*** Extracted information ***

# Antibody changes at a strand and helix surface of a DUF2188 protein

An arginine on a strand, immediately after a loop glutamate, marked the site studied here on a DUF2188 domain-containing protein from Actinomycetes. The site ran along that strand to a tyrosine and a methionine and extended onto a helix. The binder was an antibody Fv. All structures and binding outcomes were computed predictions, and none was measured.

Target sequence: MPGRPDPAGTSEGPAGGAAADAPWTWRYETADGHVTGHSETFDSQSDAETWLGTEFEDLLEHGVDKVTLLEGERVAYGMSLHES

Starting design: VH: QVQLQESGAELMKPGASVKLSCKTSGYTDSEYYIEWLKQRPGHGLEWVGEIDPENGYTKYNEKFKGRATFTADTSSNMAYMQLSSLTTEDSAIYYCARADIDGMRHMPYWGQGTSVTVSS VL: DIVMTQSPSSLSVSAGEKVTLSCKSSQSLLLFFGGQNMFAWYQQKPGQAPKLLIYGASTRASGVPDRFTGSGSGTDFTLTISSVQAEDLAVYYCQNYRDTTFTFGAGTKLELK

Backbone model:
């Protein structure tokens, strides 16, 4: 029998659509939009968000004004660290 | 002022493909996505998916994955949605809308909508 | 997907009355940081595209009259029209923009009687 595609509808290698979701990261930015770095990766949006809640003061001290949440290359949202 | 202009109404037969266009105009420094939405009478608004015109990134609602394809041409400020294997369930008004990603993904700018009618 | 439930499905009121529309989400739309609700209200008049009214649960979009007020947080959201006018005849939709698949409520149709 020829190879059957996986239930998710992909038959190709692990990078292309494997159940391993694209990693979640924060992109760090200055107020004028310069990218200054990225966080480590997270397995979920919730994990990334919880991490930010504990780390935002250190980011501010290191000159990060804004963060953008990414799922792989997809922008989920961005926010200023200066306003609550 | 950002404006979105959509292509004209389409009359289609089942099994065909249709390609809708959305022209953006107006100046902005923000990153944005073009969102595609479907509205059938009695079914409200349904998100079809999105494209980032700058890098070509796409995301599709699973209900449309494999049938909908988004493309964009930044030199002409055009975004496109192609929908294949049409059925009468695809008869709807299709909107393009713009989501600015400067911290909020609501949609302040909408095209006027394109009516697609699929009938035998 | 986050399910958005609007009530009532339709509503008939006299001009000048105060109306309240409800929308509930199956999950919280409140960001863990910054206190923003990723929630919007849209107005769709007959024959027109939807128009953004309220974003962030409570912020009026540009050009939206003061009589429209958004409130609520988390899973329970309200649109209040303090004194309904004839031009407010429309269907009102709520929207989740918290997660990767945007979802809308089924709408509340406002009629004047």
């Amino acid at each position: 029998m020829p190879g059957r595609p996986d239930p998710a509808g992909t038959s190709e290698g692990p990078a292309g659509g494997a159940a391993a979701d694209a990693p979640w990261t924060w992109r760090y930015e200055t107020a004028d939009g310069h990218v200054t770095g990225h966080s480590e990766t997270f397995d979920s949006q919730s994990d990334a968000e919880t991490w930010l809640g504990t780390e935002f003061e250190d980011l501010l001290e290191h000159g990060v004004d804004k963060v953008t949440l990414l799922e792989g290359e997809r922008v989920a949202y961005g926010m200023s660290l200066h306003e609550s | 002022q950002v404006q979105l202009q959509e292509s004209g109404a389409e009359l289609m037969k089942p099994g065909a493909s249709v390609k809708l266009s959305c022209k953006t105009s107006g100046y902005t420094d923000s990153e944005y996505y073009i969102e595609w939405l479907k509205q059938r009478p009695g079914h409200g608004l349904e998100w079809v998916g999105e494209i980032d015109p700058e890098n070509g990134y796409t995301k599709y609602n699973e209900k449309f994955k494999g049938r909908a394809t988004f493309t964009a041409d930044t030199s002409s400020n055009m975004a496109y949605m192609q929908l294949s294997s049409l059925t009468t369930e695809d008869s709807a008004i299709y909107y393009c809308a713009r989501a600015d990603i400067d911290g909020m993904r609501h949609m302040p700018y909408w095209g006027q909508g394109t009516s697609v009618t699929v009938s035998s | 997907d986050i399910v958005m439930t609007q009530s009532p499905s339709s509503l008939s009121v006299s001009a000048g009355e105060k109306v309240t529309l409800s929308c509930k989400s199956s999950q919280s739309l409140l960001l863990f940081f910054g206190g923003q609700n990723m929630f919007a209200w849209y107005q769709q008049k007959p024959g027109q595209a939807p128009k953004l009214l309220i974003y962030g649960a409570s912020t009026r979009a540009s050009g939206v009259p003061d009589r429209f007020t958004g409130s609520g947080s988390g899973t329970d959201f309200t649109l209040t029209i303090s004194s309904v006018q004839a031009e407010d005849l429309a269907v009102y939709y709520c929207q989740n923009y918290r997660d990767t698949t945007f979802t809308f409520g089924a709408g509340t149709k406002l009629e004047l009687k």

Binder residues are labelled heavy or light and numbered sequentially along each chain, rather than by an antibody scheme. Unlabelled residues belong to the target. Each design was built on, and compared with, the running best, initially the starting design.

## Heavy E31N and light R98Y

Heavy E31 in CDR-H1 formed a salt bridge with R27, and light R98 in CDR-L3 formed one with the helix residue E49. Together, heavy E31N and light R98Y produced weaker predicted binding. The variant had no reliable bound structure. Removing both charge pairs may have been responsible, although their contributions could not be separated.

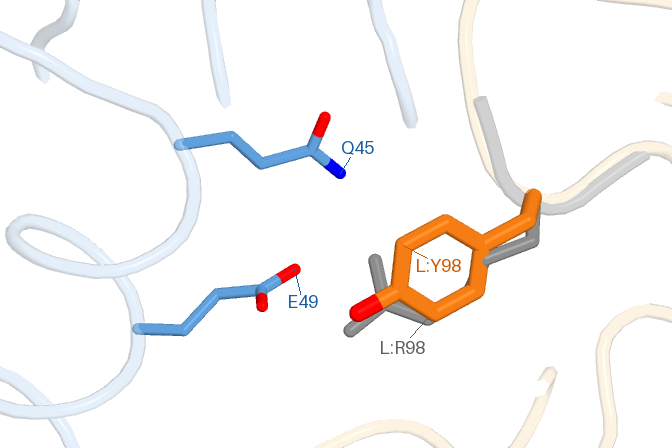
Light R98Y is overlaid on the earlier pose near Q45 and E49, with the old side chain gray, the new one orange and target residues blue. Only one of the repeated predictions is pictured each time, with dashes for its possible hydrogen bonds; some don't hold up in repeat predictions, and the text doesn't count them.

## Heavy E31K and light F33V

*** End of Extracted information ***
*** Extracted information ***

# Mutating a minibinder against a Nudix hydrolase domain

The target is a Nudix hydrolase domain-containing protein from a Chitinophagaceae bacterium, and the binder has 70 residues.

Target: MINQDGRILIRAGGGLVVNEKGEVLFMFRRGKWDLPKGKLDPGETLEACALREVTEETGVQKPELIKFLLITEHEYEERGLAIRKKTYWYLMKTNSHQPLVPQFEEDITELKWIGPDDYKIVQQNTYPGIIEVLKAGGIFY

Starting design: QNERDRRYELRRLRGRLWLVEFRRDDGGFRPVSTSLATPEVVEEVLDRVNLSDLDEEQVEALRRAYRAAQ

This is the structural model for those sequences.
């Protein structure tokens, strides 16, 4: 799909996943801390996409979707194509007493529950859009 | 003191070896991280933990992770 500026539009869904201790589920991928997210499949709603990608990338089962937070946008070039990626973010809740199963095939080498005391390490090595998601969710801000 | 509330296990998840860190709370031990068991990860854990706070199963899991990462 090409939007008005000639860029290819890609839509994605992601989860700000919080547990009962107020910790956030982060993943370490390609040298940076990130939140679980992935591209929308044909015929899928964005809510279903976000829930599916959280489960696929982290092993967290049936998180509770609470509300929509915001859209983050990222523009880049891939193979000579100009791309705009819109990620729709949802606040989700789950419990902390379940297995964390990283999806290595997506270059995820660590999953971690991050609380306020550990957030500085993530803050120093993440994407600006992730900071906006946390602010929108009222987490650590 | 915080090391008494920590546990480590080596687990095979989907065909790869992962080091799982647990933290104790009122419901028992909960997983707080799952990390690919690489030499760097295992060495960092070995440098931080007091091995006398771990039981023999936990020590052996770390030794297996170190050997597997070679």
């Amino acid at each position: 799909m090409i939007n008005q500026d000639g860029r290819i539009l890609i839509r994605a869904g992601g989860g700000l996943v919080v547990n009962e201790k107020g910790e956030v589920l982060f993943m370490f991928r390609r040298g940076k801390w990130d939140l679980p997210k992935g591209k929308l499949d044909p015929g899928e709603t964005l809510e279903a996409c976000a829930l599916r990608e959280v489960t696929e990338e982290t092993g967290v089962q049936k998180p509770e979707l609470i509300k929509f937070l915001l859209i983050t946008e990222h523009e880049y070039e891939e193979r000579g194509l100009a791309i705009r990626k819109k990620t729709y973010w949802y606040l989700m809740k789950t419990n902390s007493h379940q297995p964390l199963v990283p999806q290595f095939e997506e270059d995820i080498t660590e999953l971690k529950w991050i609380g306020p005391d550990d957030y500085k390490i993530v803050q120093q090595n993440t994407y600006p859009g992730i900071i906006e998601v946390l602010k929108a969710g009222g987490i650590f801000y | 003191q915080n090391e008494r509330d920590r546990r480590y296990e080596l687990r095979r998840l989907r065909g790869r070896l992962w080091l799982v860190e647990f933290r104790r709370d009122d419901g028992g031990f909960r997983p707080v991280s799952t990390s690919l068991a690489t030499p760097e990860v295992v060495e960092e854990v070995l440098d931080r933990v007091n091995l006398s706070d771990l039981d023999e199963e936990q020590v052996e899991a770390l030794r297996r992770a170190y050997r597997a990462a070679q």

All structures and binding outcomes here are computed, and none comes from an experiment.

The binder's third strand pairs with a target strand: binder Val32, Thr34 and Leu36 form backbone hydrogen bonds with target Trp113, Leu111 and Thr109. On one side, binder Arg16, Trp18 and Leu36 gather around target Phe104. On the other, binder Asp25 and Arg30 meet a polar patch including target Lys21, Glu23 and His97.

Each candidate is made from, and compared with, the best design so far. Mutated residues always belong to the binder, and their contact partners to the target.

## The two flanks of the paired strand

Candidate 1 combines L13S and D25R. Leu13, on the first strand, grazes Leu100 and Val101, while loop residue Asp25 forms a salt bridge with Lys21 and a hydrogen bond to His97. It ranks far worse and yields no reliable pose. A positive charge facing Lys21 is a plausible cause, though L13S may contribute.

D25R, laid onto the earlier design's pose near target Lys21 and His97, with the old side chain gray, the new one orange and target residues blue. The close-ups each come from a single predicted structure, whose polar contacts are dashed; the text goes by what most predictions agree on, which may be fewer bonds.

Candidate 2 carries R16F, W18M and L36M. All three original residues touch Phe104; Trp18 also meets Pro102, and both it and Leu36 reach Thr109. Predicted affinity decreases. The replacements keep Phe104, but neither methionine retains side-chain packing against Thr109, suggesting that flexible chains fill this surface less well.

*** End of Extracted information ***

The answer must consist of every line from the listing above that includes the word "structures".

Task answer:
An arginine on a strand, immediately after a loop glutamate, marked the site studied here on a DUF2188 domain-containing protein from Actinomycetes. The site ran along that strand to a tyrosine and a methionine and extended onto a helix. The binder was an antibody Fv. All structures and binding outcomes were computed predictions, and none was measured.
All structures and binding outcomes here are computed, and none comes from an experiment.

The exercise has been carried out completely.